Most of the popular models of “psychotherapy” found in the thirty six thousandth edition of Corsini and Wedding do not even offer a nod toward spirituality or consciousness. The root metaphors (almost always unacknowledged and probably unrecognized) are mechanical, hydraulic, computer-centric or otherwise soul-less representations of what it means to be a conscious human being.
It reminds me of an old, early line about computer programming: “Crap in, crap out.” In this discussion, that would mean “If the model for understanding other humans diminishes them to “disorders” and broken personalities, how the hell are you going to use connection and love to create a healing process? Answer? You’re not.
Consciousness-Centered Therapy would bring the entire person into view, lower self and higher self, soma, mind and spirit…
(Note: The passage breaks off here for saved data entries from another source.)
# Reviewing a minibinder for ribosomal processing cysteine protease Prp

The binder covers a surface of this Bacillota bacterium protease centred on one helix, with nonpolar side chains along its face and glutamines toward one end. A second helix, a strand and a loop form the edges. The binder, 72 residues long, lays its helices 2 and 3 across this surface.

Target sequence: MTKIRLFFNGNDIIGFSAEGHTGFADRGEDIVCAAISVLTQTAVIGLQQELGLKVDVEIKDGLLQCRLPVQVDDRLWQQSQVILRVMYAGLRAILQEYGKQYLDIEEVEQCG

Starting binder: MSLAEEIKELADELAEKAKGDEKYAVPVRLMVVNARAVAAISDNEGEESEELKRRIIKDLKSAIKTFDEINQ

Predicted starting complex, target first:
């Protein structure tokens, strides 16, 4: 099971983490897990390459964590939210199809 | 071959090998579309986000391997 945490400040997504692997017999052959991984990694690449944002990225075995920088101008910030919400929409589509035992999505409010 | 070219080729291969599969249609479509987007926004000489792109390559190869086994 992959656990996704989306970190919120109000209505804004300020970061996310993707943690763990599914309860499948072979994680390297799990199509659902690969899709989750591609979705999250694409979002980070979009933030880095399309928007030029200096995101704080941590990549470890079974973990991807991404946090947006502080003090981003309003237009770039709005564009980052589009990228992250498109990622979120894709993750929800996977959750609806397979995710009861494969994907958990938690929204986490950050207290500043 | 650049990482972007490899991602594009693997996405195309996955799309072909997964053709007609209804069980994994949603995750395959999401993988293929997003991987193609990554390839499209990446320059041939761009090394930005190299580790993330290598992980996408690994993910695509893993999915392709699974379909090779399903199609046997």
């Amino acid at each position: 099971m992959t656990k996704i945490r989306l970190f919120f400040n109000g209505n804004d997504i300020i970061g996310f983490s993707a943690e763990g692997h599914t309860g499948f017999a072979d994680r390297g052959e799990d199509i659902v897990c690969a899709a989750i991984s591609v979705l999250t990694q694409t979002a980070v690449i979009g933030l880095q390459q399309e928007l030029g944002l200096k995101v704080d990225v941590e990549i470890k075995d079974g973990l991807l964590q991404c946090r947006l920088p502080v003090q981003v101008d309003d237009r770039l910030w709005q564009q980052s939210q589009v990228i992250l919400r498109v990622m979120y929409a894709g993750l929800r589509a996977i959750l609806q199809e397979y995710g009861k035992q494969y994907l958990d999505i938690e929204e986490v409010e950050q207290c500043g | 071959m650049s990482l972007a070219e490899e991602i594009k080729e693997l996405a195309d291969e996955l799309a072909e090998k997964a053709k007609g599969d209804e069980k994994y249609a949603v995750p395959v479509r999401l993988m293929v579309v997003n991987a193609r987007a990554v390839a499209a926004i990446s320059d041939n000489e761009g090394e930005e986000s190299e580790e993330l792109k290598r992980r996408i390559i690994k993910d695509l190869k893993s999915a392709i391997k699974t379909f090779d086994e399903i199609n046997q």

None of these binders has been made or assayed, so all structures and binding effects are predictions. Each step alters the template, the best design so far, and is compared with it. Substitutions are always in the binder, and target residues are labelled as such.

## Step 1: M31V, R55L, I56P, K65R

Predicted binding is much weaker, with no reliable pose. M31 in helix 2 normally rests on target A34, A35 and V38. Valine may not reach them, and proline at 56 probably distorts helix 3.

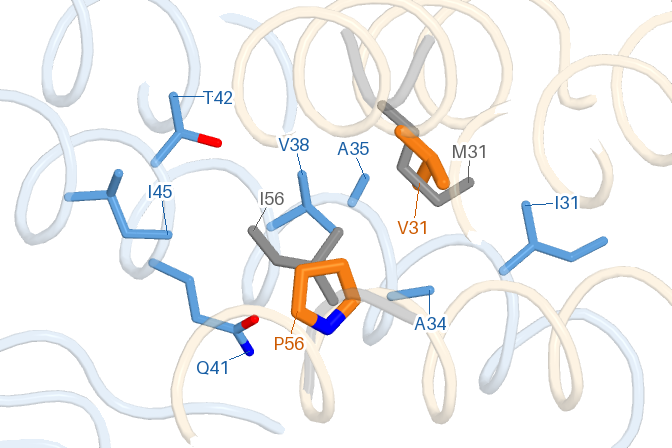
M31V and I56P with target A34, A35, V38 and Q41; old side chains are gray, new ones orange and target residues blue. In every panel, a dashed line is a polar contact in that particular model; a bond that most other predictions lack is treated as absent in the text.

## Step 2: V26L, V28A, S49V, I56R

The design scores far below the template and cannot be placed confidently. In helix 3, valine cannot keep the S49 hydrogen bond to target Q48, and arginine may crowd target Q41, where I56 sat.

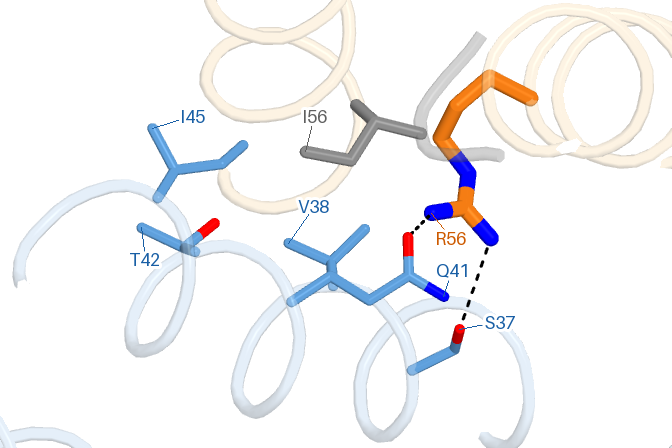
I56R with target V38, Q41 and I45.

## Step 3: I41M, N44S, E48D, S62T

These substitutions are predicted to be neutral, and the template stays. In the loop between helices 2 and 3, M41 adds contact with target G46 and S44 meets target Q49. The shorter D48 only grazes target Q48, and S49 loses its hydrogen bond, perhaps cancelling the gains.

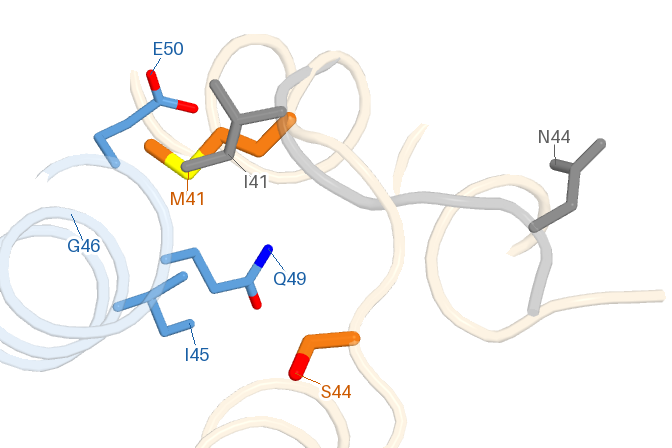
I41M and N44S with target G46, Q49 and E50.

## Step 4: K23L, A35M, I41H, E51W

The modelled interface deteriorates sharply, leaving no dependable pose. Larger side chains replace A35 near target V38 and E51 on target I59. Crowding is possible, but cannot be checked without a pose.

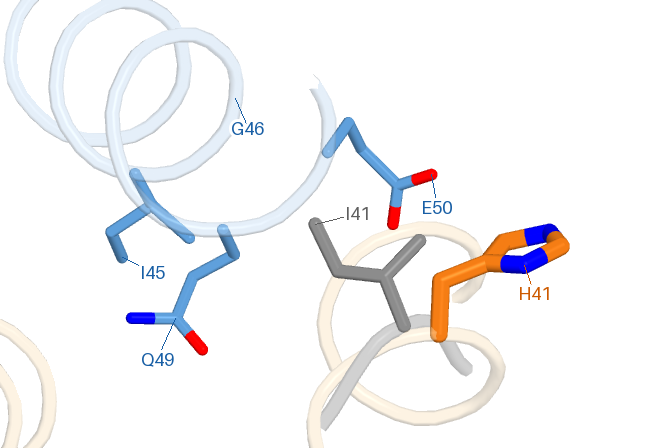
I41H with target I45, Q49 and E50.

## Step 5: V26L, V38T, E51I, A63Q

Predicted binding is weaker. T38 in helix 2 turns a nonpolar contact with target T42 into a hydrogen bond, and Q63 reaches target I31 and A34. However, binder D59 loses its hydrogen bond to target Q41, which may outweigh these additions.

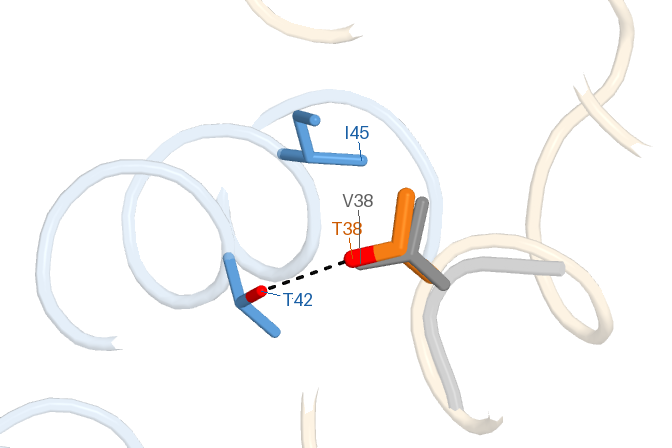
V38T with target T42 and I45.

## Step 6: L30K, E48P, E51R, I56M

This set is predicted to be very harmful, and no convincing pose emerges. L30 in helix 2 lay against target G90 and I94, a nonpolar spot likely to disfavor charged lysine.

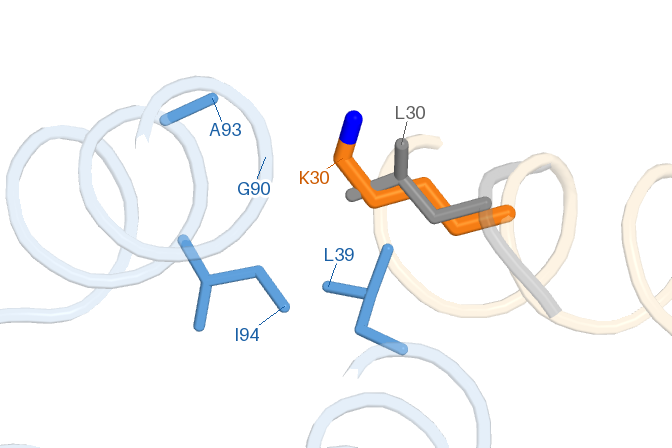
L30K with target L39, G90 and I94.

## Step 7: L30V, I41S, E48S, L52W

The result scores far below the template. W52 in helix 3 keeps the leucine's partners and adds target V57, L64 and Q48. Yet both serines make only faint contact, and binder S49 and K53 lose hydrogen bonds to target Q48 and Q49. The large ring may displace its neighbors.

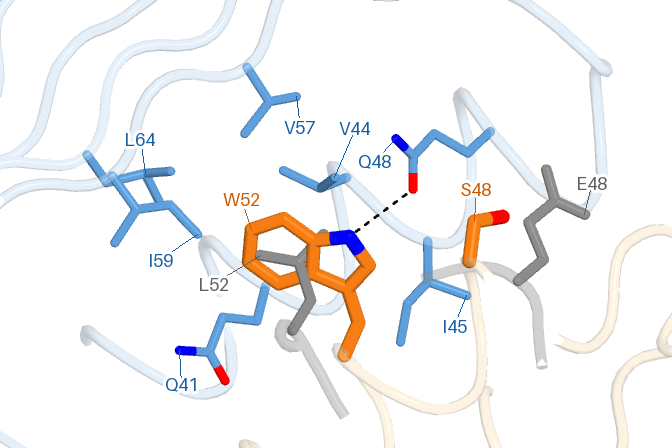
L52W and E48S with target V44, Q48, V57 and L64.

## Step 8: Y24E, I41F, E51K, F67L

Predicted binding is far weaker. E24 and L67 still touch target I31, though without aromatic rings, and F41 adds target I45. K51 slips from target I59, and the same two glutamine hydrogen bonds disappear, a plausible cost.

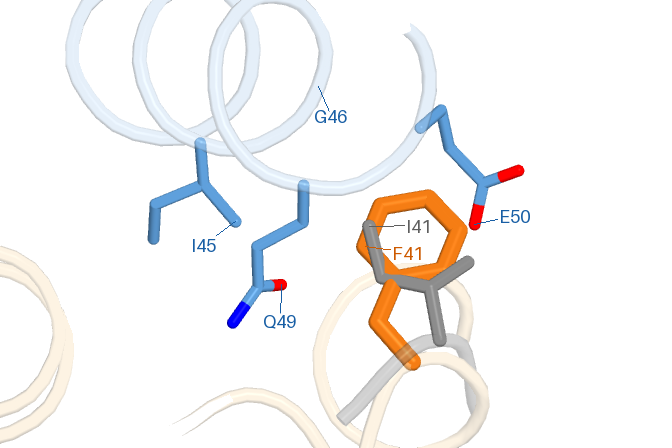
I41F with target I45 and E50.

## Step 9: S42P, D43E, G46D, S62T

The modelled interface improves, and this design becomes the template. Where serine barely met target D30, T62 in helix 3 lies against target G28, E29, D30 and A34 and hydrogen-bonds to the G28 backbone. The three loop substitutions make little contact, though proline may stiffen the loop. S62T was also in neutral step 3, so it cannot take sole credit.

I’m going to go back to a mechanical metaphor. If you were working to build a high-powered race car, and focused on the chassis, engine, tires, exhaust system, but totally ignored the carburetor, because you were not quite sure that carburetors are real, or important, or because you were a little sheepish about discussing carburetors when none of your colleagues did, and your professional publications never mentioned “carburetors”—well, I would predict very limited success in building that high-powered race car…
Leave human consciousness or the dimension of spirit out of psychology and what kind of results would you expect?
What was the name of that Hillman and Ventura book again?